Heparin-induced thrombocytopenia (HIT) is a complication of heparin therapy in cardiovascular/hematologic indications. Heparin is a mixture of sulfated mucopolysaccharide with heterogeneity and is capable of forming multiple complexes with platelet factor 4 (PF4), released from activated platelets. HPF4 antibodies may cause platelet/endothelial cell activation to promote HIT pathogenesis. HIT is a clinico-pathologic syndrome and its diagnosis primarily remains a clinical one; however, the serologic confirmation of the presence of HPF4 antibodies is also necessary part of the evaluation. Assays are based on the immunodetection of HPF4 antibodies and/or their functional ability to activate cells. Currently, there are several assays in use and a few newer/rapid immunoassays are becoming available. Recent studies have confirmed that HPF4 antibody generation (seroconversion) is common after cardiac surgery and suggest that patients receiving bovine heparin are more likely to generate functional (pathogenic) HPF4 antibodies of the IgG subclass. Thus, the use of bovine heparin in cardiovascular surgery should be avoided. A brief account of the currently available options for the management of HIT patients with non-heparin anticoagulants is provided.
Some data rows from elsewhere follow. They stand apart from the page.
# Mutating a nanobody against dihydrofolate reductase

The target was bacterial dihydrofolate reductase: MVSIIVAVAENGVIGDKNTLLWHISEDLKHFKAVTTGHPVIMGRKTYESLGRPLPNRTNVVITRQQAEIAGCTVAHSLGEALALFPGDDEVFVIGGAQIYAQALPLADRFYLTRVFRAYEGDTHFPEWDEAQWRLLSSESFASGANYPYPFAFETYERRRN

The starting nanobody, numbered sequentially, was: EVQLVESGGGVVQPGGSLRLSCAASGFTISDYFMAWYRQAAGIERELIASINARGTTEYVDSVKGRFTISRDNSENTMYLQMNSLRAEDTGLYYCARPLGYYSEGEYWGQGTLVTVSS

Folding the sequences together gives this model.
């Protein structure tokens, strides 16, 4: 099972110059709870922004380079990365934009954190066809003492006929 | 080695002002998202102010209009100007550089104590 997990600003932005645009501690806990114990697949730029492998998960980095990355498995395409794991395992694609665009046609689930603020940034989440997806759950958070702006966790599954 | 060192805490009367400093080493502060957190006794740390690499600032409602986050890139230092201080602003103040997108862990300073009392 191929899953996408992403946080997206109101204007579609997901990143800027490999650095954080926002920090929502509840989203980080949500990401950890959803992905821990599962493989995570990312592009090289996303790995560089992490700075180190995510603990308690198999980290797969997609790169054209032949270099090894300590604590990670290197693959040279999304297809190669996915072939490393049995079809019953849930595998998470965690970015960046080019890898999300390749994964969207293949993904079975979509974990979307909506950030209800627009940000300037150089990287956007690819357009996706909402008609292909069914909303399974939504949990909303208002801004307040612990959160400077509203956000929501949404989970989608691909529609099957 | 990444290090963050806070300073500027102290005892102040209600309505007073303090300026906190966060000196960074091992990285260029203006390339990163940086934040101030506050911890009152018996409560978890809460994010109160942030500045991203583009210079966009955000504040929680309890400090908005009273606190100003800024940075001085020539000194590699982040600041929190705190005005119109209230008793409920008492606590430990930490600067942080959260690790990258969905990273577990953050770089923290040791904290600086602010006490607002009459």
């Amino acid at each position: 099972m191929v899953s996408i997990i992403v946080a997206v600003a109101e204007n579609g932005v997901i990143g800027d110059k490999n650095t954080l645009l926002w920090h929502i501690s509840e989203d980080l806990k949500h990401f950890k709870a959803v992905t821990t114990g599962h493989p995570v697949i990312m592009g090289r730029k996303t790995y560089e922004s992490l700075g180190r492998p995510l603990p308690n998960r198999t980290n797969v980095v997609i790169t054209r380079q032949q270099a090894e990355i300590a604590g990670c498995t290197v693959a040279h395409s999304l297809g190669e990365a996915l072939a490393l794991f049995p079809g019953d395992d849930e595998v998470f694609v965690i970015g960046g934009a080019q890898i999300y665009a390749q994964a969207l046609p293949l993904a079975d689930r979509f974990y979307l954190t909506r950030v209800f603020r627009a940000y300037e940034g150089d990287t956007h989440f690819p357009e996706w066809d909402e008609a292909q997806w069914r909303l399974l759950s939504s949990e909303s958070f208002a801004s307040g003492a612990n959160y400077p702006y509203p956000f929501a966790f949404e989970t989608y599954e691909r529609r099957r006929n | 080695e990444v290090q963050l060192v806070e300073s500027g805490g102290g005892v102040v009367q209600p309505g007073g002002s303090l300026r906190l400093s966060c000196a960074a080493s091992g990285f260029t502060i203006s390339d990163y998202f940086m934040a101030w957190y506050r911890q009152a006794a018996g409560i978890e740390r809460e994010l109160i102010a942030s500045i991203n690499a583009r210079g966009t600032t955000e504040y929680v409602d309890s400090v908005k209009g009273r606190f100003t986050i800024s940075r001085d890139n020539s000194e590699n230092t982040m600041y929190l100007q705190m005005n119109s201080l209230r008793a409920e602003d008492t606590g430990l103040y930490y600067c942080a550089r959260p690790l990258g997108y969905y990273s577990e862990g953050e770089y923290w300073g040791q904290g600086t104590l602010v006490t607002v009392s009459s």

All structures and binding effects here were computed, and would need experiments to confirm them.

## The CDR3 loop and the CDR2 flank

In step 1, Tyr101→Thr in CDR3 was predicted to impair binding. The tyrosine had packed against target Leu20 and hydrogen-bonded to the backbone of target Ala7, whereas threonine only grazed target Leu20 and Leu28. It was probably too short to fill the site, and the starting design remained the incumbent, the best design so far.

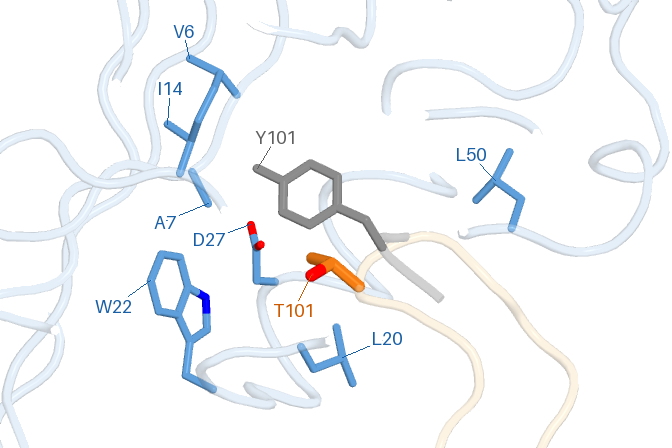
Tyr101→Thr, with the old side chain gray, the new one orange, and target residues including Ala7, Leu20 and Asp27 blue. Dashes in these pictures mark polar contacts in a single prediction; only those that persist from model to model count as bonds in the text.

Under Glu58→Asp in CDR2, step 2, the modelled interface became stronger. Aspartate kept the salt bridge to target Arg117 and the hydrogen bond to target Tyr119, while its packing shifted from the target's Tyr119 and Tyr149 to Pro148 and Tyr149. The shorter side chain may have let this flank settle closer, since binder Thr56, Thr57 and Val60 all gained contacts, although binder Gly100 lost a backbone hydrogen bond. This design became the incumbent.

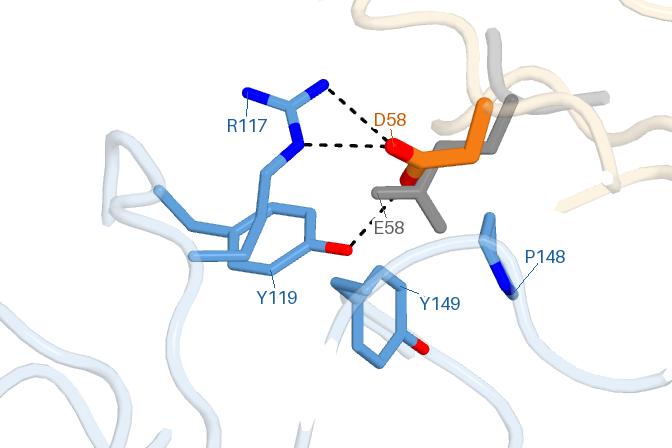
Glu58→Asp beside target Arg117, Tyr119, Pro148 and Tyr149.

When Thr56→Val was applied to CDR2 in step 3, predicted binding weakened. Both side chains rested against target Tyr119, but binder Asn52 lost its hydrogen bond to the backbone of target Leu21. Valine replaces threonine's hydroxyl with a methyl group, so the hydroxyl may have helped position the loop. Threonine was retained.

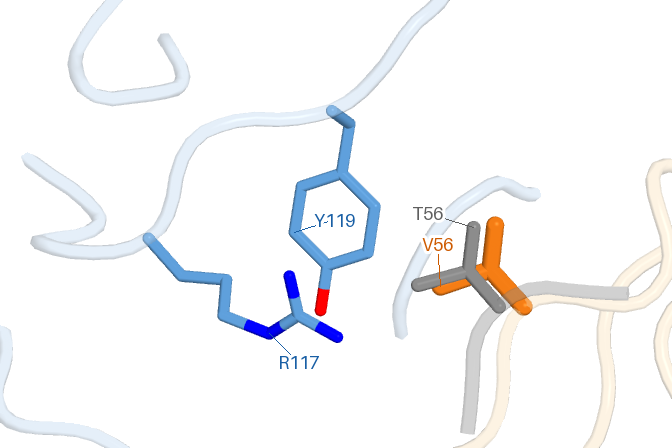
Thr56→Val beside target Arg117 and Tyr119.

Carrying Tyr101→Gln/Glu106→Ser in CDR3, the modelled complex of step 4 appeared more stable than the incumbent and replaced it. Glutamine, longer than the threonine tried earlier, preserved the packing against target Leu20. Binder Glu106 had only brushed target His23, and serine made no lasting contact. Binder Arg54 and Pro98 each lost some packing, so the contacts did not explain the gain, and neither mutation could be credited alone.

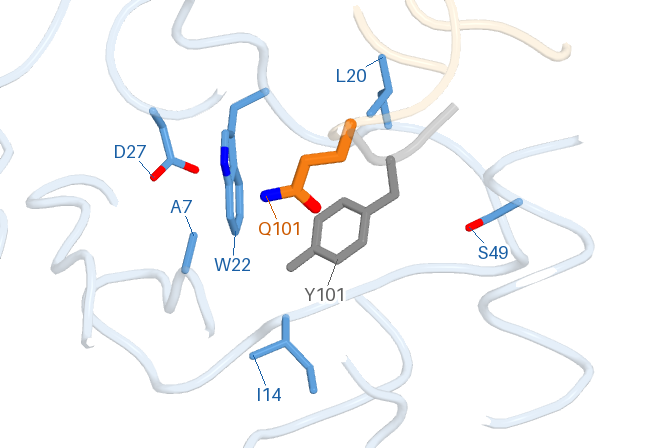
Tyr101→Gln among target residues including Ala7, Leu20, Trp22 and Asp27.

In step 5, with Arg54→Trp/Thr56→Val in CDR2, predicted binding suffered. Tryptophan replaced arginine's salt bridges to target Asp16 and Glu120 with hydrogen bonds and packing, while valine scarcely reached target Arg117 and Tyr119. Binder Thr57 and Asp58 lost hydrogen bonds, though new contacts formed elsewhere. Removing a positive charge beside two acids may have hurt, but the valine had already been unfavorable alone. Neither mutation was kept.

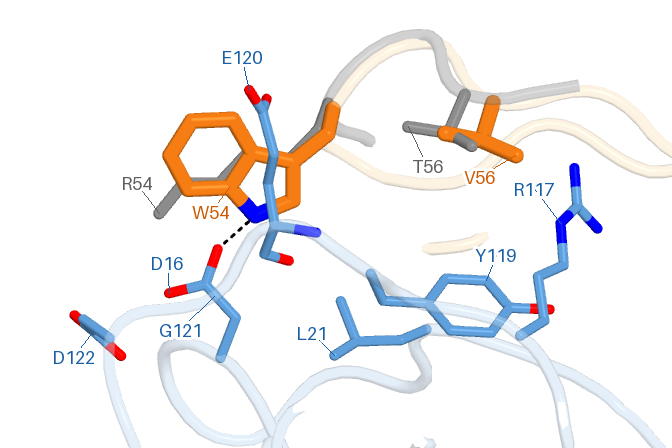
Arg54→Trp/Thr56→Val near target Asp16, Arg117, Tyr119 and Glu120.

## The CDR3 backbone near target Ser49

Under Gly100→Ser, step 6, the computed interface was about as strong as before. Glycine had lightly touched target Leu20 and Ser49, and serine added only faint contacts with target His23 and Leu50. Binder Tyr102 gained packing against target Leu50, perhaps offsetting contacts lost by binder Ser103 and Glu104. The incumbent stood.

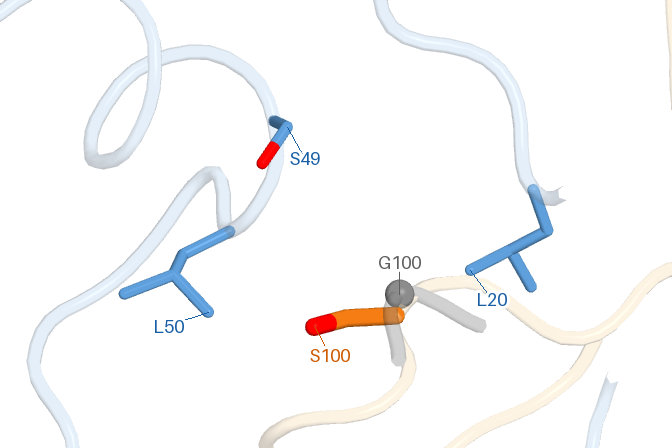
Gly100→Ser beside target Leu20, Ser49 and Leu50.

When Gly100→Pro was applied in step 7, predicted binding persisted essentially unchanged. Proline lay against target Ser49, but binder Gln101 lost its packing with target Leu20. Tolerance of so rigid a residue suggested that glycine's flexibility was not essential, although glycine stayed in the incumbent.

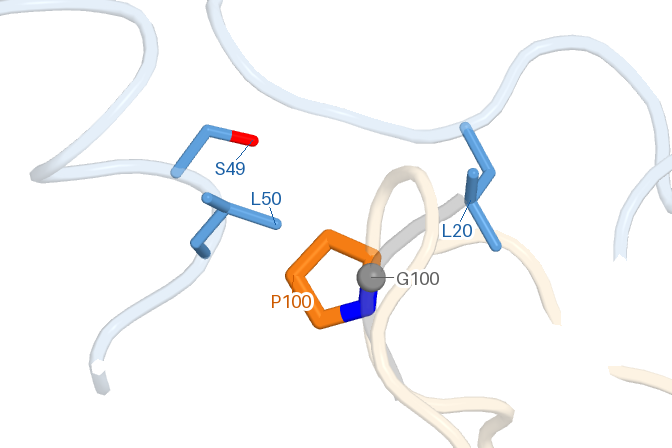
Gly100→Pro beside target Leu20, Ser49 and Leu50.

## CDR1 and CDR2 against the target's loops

肝素诱导的血小板减少症(HIT)是心血管/血液学适应症中肝素治疗的一种并发症。肝素是一种具有异质性的硫酸化粘多糖混合物,能够与活化血小板释放的血小板因子4(PF4)形成多种复合物。HPF4抗体可能导致血小板/内皮细胞活化,从而促进HIT的发病机制。HIT是一种临床病理综合征,其诊断主要仍依赖临床诊断;然而,血清学确认HPF4抗体的存在也是评估的必要部分。检测基于HPF4抗体的免疫检测和/或其激活细胞的功能能力。目前,有几种检测方法正在使用,一些更新的/快速免疫检测方法也即将问世。最近的研究证实,心脏手术后HPF4抗体产生(血清转化)很常见,并表明接受牛肝素治疗的患者更有可能产生IgG亚类的功能性(致病性)HPF4抗体。因此,应避免在心血管手术中使用牛肝素。本文简要介绍了目前使用非肝素抗凝剂治疗HIT患者的可用选择。